*** Block opens ***

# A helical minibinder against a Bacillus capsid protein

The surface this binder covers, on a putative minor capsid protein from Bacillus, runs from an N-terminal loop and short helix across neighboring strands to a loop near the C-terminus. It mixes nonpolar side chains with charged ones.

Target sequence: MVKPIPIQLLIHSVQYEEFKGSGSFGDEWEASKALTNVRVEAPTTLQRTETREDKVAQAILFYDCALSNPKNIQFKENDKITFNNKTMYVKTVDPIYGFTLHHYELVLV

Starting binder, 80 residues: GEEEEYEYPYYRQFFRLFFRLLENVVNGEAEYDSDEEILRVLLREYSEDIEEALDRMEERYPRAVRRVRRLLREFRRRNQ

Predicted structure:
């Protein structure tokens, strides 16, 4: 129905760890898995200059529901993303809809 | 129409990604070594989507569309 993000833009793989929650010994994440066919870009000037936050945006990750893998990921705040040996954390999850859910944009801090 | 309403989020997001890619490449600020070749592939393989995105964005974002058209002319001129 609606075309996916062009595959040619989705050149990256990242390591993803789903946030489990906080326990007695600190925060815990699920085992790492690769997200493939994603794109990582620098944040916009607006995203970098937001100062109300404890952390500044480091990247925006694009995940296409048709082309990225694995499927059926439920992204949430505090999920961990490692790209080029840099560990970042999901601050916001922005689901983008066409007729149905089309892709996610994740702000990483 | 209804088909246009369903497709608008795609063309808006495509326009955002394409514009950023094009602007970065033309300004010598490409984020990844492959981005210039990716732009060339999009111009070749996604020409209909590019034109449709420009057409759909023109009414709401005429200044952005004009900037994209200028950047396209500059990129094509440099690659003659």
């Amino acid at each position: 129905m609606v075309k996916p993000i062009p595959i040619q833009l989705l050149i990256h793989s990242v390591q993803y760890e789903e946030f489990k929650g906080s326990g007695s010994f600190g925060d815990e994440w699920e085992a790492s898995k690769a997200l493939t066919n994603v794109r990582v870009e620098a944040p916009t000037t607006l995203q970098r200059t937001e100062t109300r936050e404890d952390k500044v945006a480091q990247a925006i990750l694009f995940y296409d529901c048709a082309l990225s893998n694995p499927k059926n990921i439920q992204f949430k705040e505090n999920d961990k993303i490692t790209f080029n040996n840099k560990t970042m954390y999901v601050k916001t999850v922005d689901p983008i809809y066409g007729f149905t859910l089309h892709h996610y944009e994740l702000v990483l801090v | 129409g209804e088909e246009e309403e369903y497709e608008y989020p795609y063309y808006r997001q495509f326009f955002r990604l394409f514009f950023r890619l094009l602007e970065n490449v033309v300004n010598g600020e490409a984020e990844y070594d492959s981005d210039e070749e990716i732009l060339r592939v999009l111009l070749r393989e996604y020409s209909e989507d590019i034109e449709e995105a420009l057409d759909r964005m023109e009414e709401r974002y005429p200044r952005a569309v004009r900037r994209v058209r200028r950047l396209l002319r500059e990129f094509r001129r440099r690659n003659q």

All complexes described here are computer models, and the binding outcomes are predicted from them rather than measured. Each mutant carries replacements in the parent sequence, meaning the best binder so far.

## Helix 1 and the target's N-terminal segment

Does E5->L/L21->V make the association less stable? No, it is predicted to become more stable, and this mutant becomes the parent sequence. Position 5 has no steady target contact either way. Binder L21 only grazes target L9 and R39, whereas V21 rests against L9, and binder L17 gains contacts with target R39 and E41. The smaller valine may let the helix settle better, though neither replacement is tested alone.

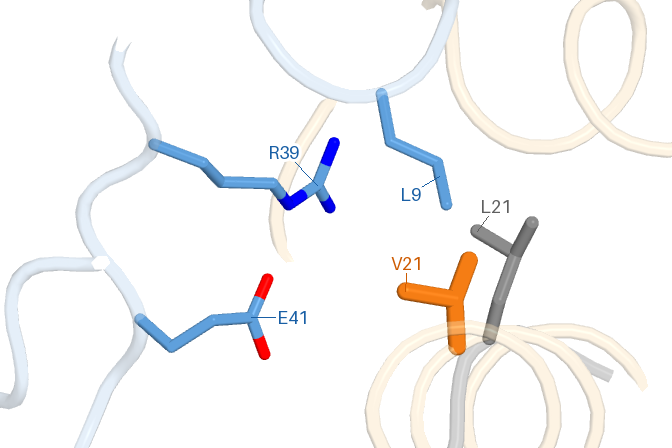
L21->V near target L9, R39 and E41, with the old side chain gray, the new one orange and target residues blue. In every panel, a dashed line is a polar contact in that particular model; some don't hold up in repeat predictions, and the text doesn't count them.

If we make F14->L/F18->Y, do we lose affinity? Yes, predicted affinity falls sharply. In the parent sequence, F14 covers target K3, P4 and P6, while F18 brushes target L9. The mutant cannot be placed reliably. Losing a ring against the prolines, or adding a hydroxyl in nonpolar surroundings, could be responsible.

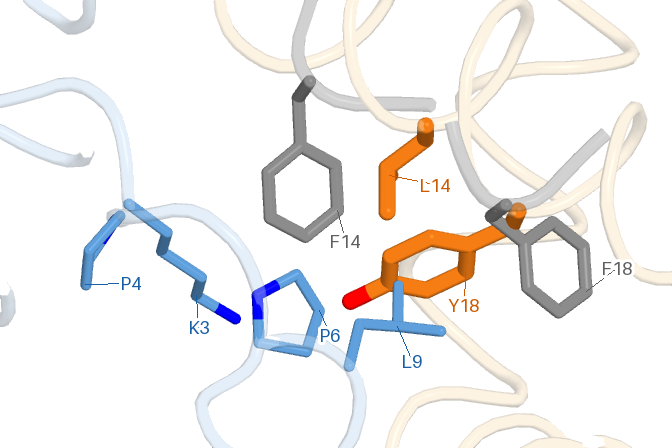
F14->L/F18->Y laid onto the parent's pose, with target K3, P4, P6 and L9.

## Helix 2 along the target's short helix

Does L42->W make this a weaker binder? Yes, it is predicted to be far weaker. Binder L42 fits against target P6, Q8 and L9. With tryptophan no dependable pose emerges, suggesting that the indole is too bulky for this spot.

*** Block closes ***

### Task details
Lines holding "that" are the ones to copy; find all of them in the listing.

### Output of the exercise
L21->V near target L9, R39 and E41, with the old side chain gray, the new one orange and target residues blue. In every panel, a dashed line is a polar contact in that particular model; some don't hold up in repeat predictions, and the text doesn't count them.
Does L42->W make this a weaker binder? Yes, it is predicted to be far weaker. Binder L42 fits against target P6, Q8 and L9. With tryptophan no dependable pose emerges, suggesting that the indole is too bulky for this spot.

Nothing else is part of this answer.